With the help of my written guide, I do my best to locate the Angels of the Annunciation and Resurrection, tucked into the upper wall of the Chapel of St. Savior. They have thick beards and are dressed in masculine robes. Wherever the feminine angels lie—shattered and plowed into the earth, or within their new masculine counterparts—these are the angels that remain with us.
Above the altar at the end of the Chapel of St. Savior is another statue that has caused gender-chaos in the church. Christa depicts a female Jesus Christ, a woman’s naked body with arms splayed open in the crucifixion. She was sculpted in clay and cast in bronze in the mid 1970s by Edwina Sandys for the United Nations’ Decade for Women. When the statue was first displayed in the Cathedral in 1984, the church received so much hate mail accusing the statue of desecration that Sandys was ultimately asked to take the statue back. But what was once sacrilege has become more acceptable. Christa returned to the Cathedral in 2016.
In the Chapel next door, Borglum’s statues of important British Theologians line the walls. But the centerpiece of this chapel is Keith Haring’s Life of Christ triptych. The altarpiece was his last piece, finished just weeks before he died of AIDS in February of 1990. Haring’s angels are androgynous figures too, flitting about the sky. Like Borglum’s angels, these ones capture an image of holy messengers. They are hopeful, brave angels, imagined as Haring approached death.

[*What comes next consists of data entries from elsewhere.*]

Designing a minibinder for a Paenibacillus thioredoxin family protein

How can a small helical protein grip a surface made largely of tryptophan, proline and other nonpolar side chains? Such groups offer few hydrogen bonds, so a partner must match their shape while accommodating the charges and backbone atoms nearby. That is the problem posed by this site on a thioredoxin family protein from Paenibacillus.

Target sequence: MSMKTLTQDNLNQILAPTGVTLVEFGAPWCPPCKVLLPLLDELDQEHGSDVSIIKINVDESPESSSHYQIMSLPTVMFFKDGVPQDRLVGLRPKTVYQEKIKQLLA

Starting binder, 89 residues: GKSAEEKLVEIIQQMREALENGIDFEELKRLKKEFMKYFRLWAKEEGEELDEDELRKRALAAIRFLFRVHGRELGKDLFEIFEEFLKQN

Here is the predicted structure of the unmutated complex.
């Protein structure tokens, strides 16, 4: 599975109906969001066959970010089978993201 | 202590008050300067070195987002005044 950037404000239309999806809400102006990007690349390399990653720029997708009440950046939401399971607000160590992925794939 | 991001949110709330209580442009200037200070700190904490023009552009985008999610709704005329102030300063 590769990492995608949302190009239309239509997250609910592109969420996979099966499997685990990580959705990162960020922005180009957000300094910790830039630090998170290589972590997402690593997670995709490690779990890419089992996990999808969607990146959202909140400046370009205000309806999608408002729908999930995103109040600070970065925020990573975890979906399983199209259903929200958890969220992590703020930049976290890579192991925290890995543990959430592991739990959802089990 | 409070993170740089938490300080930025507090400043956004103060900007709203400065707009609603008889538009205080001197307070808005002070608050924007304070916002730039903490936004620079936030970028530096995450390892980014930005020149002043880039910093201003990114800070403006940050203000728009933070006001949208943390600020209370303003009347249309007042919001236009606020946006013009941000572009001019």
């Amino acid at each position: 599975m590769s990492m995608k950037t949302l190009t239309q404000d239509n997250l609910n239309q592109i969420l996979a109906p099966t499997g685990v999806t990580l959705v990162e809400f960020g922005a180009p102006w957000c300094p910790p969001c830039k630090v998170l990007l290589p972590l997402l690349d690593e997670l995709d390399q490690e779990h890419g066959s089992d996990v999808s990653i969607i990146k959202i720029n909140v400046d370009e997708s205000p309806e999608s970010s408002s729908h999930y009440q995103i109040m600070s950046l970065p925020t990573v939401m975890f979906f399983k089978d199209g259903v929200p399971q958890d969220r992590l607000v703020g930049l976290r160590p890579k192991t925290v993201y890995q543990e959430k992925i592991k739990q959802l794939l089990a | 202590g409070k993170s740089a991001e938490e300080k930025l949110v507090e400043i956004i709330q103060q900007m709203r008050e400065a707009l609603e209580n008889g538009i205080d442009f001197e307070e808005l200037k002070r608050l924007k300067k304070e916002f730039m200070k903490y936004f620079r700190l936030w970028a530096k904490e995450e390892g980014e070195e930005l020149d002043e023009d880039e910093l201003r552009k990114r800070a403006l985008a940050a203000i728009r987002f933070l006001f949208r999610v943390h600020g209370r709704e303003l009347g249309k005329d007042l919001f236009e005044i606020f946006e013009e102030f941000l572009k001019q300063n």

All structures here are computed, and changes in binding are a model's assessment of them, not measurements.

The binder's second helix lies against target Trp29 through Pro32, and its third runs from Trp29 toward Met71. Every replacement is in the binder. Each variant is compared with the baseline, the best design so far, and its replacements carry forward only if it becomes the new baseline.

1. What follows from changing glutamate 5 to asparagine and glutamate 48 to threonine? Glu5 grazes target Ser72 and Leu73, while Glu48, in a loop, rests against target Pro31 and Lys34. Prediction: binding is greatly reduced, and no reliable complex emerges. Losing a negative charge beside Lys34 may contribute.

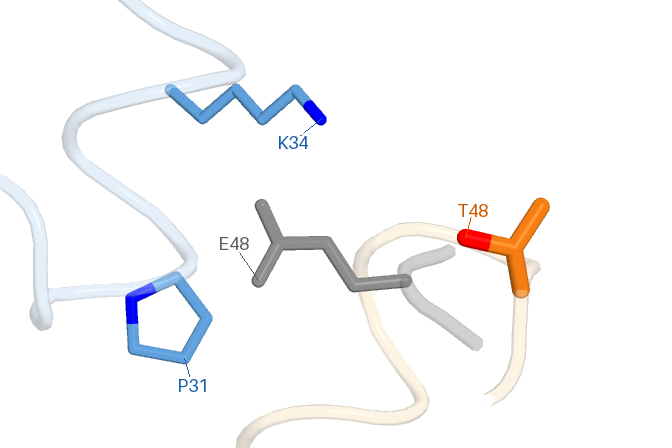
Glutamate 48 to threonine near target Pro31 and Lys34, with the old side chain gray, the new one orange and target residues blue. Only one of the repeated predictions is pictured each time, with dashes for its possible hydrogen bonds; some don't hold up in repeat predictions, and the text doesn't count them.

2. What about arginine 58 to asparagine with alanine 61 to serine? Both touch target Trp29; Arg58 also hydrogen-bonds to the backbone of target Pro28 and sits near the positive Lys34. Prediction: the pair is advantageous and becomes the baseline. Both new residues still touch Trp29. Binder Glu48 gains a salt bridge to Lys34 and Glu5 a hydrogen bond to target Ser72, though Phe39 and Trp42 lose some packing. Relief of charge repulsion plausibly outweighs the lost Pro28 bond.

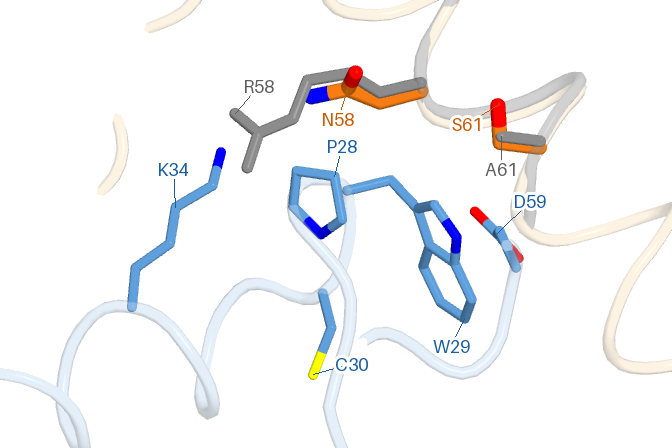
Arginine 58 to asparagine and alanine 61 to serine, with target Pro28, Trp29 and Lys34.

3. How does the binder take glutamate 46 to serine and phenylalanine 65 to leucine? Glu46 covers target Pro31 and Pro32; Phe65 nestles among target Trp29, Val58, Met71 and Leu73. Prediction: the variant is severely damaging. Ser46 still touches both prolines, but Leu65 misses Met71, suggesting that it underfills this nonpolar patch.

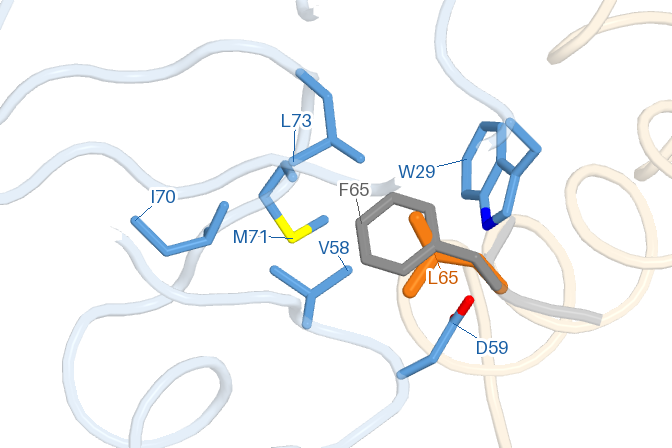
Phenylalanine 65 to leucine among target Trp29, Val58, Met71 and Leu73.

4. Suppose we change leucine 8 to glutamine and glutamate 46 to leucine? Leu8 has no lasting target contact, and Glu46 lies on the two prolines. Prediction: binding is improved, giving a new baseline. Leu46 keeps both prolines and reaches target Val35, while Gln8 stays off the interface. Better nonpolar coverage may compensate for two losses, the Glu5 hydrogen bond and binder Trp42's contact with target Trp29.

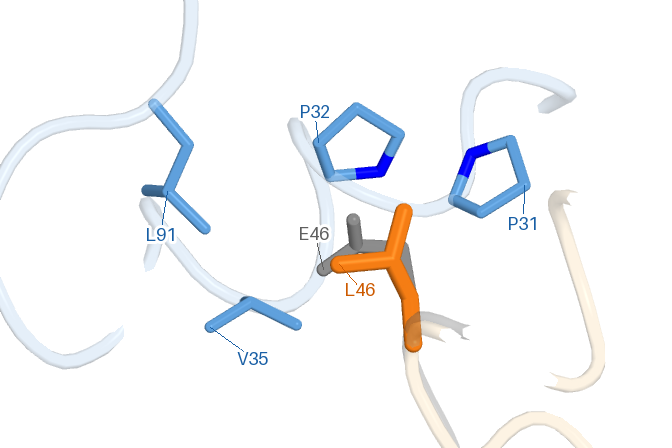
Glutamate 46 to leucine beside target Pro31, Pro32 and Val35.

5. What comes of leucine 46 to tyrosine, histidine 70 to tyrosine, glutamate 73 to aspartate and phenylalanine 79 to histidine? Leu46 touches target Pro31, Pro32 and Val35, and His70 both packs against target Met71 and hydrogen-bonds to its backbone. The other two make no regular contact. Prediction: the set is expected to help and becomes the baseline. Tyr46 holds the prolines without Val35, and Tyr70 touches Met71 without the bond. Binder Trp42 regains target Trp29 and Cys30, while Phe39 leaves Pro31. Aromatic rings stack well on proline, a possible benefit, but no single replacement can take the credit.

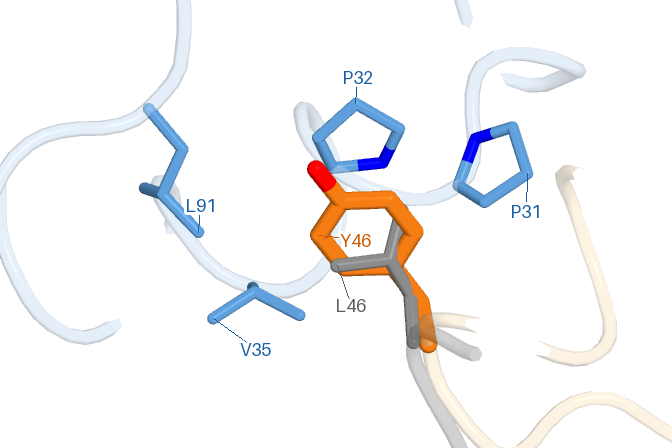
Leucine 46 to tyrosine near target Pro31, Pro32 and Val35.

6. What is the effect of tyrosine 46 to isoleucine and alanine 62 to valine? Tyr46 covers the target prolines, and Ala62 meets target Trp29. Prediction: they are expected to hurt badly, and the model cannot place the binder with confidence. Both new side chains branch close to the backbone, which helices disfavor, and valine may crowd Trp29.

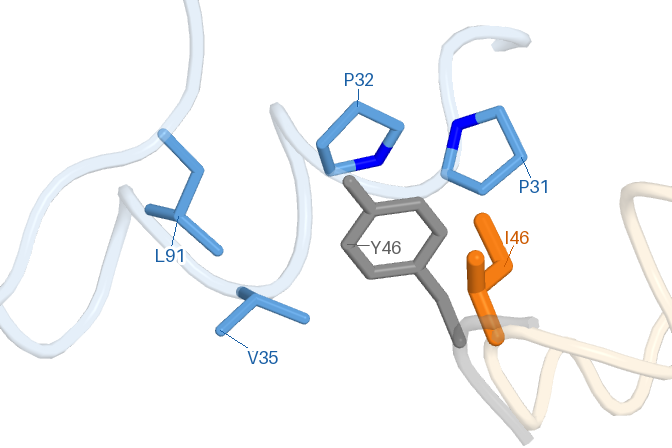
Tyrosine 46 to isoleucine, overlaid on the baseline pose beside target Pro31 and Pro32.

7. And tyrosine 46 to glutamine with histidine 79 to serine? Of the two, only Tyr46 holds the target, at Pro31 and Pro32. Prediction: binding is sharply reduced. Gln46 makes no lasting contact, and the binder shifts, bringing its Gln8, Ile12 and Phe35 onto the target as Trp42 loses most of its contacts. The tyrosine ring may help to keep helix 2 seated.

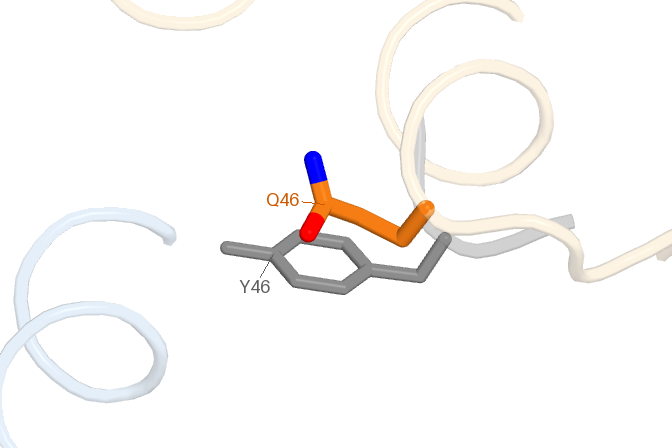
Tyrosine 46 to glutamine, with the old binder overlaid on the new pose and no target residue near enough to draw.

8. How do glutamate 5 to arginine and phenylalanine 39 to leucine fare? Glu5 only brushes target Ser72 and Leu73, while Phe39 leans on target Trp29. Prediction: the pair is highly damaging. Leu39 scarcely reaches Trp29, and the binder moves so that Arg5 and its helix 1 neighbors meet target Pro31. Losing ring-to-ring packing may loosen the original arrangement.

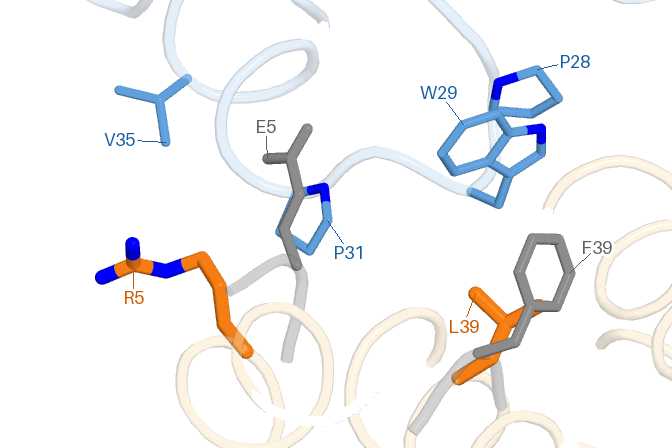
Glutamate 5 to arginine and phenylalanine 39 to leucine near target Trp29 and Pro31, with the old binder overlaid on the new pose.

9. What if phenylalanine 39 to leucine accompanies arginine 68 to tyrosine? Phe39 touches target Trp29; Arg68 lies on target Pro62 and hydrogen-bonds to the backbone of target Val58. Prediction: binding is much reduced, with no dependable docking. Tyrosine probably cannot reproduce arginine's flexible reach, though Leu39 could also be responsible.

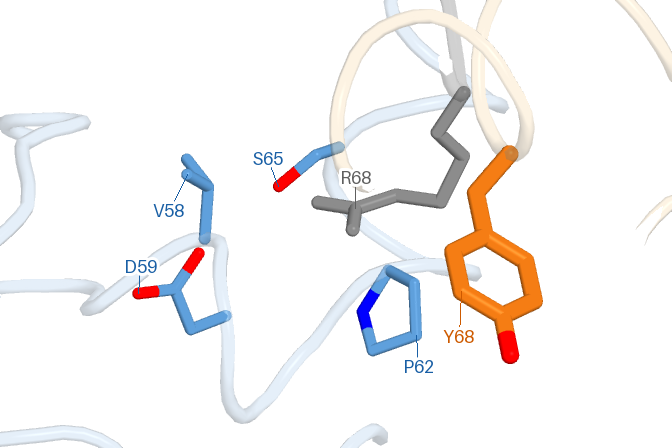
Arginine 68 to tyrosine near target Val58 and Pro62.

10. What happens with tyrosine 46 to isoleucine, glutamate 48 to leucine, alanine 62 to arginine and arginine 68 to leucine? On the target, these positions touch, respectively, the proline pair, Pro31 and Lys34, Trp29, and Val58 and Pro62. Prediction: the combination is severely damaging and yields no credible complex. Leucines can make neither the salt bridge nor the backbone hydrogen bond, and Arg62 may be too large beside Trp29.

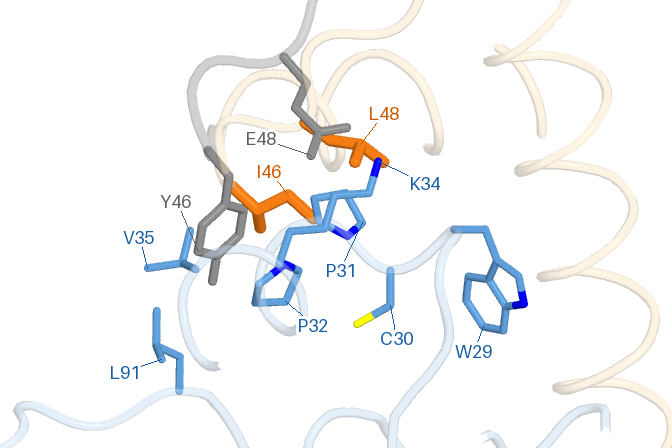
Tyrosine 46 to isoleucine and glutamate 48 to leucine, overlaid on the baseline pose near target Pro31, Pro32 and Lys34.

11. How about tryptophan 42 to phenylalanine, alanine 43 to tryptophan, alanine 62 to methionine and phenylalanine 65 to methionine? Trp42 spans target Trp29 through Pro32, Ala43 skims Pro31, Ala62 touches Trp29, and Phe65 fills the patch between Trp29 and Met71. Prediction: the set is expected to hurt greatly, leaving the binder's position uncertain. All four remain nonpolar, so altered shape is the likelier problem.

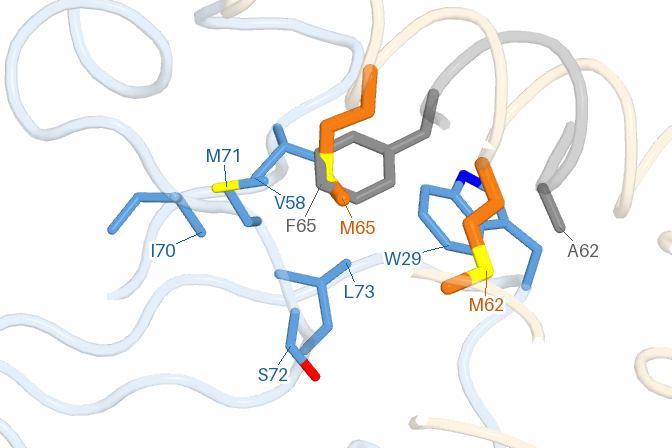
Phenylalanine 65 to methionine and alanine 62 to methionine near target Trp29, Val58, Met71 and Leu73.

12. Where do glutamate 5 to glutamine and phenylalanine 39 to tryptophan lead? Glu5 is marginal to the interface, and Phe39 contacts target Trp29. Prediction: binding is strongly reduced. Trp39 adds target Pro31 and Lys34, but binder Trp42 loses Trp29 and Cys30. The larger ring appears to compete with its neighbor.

At night, when the memorial candles have drowned in their own wax, the statues wait together unbothered by the dark. I imagine Sandys’ Christa, Haring’s Life of Christ, and Borgulm’s Angels are all friends, evidence from the violent struggles of the past over what should be remembered, and what does or doesn’t get to be imagined as divine. They await the controversial angels of the present, who perhaps are still being immortalized in strong materials by flawed artists trying, and failing, to deliver truth.